[Opening PROVIDED RECORDS section]

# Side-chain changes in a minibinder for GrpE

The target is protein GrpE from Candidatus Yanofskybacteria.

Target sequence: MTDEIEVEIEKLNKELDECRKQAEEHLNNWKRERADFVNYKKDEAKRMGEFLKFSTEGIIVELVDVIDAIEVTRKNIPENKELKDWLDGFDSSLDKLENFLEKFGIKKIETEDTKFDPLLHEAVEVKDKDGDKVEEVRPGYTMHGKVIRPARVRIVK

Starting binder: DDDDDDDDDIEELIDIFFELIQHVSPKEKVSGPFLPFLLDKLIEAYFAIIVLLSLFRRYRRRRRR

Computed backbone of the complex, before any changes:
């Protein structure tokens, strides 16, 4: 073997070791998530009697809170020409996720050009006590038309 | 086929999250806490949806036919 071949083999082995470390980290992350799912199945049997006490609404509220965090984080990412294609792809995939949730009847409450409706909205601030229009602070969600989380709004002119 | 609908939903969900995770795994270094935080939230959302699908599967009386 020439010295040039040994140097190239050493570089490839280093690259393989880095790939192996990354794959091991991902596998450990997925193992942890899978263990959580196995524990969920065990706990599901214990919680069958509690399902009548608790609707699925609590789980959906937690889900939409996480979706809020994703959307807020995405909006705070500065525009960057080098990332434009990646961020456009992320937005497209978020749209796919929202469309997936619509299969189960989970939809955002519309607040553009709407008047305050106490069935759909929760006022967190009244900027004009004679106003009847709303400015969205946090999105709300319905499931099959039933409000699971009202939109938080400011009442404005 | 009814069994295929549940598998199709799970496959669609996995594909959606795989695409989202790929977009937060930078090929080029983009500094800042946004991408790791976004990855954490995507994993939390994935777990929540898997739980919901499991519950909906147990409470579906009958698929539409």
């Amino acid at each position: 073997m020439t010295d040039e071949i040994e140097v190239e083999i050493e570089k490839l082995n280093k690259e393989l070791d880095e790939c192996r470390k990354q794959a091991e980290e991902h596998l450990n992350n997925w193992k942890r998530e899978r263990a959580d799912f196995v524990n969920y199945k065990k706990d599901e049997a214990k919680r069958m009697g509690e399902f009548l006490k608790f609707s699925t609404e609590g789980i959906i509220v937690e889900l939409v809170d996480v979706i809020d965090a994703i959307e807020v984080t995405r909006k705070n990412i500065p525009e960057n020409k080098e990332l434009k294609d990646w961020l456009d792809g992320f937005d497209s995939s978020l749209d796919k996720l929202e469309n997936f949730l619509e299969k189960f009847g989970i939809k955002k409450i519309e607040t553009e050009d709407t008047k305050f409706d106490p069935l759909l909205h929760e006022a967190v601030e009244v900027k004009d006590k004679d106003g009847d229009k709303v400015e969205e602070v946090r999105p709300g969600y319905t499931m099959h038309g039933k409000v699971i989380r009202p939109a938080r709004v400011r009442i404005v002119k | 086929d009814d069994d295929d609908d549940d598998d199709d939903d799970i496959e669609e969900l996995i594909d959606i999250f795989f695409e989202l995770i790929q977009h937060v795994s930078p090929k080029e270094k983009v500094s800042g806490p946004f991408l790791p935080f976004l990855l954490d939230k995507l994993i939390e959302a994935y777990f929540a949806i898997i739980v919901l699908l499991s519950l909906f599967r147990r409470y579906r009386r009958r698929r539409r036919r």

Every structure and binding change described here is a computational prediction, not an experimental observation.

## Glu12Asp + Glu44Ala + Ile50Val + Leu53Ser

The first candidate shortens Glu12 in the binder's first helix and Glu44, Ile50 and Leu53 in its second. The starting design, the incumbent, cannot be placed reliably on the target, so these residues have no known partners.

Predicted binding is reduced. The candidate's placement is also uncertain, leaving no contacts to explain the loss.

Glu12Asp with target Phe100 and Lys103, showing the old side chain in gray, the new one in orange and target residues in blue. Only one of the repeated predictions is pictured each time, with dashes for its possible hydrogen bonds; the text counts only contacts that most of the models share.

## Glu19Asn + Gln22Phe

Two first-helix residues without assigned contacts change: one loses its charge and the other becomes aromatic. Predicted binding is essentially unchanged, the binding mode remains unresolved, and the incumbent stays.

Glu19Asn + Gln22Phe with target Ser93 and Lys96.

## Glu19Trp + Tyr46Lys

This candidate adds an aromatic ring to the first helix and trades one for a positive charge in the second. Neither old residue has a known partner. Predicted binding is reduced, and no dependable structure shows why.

[Closing PROVIDED RECORDS section]

WHAT YOU WILL DO> Every record above must be printed again exactly as it stands.

RESULT FOR THIS EXERCISE>
# Side-chain changes in a minibinder for GrpE

The target is protein GrpE from Candidatus Yanofskybacteria.

Target sequence: MTDEIEVEIEKLNKELDECRKQAEEHLNNWKRERADFVNYKKDEAKRMGEFLKFSTEGIIVELVDVIDAIEVTRKNIPENKELKDWLDGFDSSLDKLENFLEKFGIKKIETEDTKFDPLLHEAVEVKDKDGDKVEEVRPGYTMHGKVIRPARVRIVK

Starting binder: DDDDDDDDDIEELIDIFFELIQHVSPKEKVSGPFLPFLLDKLIEAYFAIIVLLSLFRRYRRRRRR

Computed backbone of the complex, before any changes:
């Protein structure tokens, strides 16, 4: 073997070791998530009697809170020409996720050009006590038309 | 086929999250806490949806036919 071949083999082995470390980290992350799912199945049997006490609404509220965090984080990412294609792809995939949730009847409450409706909205601030229009602070969600989380709004002119 | 609908939903969900995770795994270094935080939230959302699908599967009386 020439010295040039040994140097190239050493570089490839280093690259393989880095790939192996990354794959091991991902596998450990997925193992942890899978263990959580196995524990969920065990706990599901214990919680069958509690399902009548608790609707699925609590789980959906937690889900939409996480979706809020994703959307807020995405909006705070500065525009960057080098990332434009990646961020456009992320937005497209978020749209796919929202469309997936619509299969189960989970939809955002519309607040553009709407008047305050106490069935759909929760006022967190009244900027004009004679106003009847709303400015969205946090999105709300319905499931099959039933409000699971009202939109938080400011009442404005 | 009814069994295929549940598998199709799970496959669609996995594909959606795989695409989202790929977009937060930078090929080029983009500094800042946004991408790791976004990855954490995507994993939390994935777990929540898997739980919901499991519950909906147990409470579906009958698929539409």
């Amino acid at each position: 073997m020439t010295d040039e071949i040994e140097v190239e083999i050493e570089k490839l082995n280093k690259e393989l070791d880095e790939c192996r470390k990354q794959a091991e980290e991902h596998l450990n992350n997925w193992k942890r998530e899978r263990a959580d799912f196995v524990n969920y199945k065990k706990d599901e049997a214990k919680r069958m009697g509690e399902f009548l006490k608790f609707s699925t609404e609590g789980i959906i509220v937690e889900l939409v809170d996480v979706i809020d965090a994703i959307e807020v984080t995405r909006k705070n990412i500065p525009e960057n020409k080098e990332l434009k294609d990646w961020l456009d792809g992320f937005d497209s995939s978020l749209d796919k996720l929202e469309n997936f949730l619509e299969k189960f009847g989970i939809k955002k409450i519309e607040t553009e050009d709407t008047k305050f409706d106490p069935l759909l909205h929760e006022a967190v601030e009244v900027k004009d006590k004679d106003g009847d229009k709303v400015e969205e602070v946090r999105p709300g969600y319905t499931m099959h038309g039933k409000v699971i989380r009202p939109a938080r709004v400011r009442i404005v002119k | 086929d009814d069994d295929d609908d549940d598998d199709d939903d799970i496959e669609e969900l996995i594909d959606i999250f795989f695409e989202l995770i790929q977009h937060v795994s930078p090929k080029e270094k983009v500094s800042g806490p946004f991408l790791p935080f976004l990855l954490d939230k995507l994993i939390e959302a994935y777990f929540a949806i898997i739980v919901l699908l499991s519950l909906f599967r147990r409470y579906r009386r009958r698929r539409r036919r």

Every structure and binding change described here is a computational prediction, not an experimental observation.

## Glu12Asp + Glu44Ala + Ile50Val + Leu53Ser

The first candidate shortens Glu12 in the binder's first helix and Glu44, Ile50 and Leu53 in its second. The starting design, the incumbent, cannot be placed reliably on the target, so these residues have no known partners.

Predicted binding is reduced. The candidate's placement is also uncertain, leaving no contacts to explain the loss.

Glu12Asp with target Phe100 and Lys103, showing the old side chain in gray, the new one in orange and target residues in blue. Only one of the repeated predictions is pictured each time, with dashes for its possible hydrogen bonds; the text counts only contacts that most of the models share.

## Glu19Asn + Gln22Phe

Two first-helix residues without assigned contacts change: one loses its charge and the other becomes aromatic. Predicted binding is essentially unchanged, the binding mode remains unresolved, and the incumbent stays.

Glu19Asn + Gln22Phe with target Ser93 and Lys96.

## Glu19Trp + Tyr46Lys

This candidate adds an aromatic ring to the first helix and trades one for a positive charge in the second. Neither old residue has a known partner. Predicted binding is reduced, and no dependable structure shows why.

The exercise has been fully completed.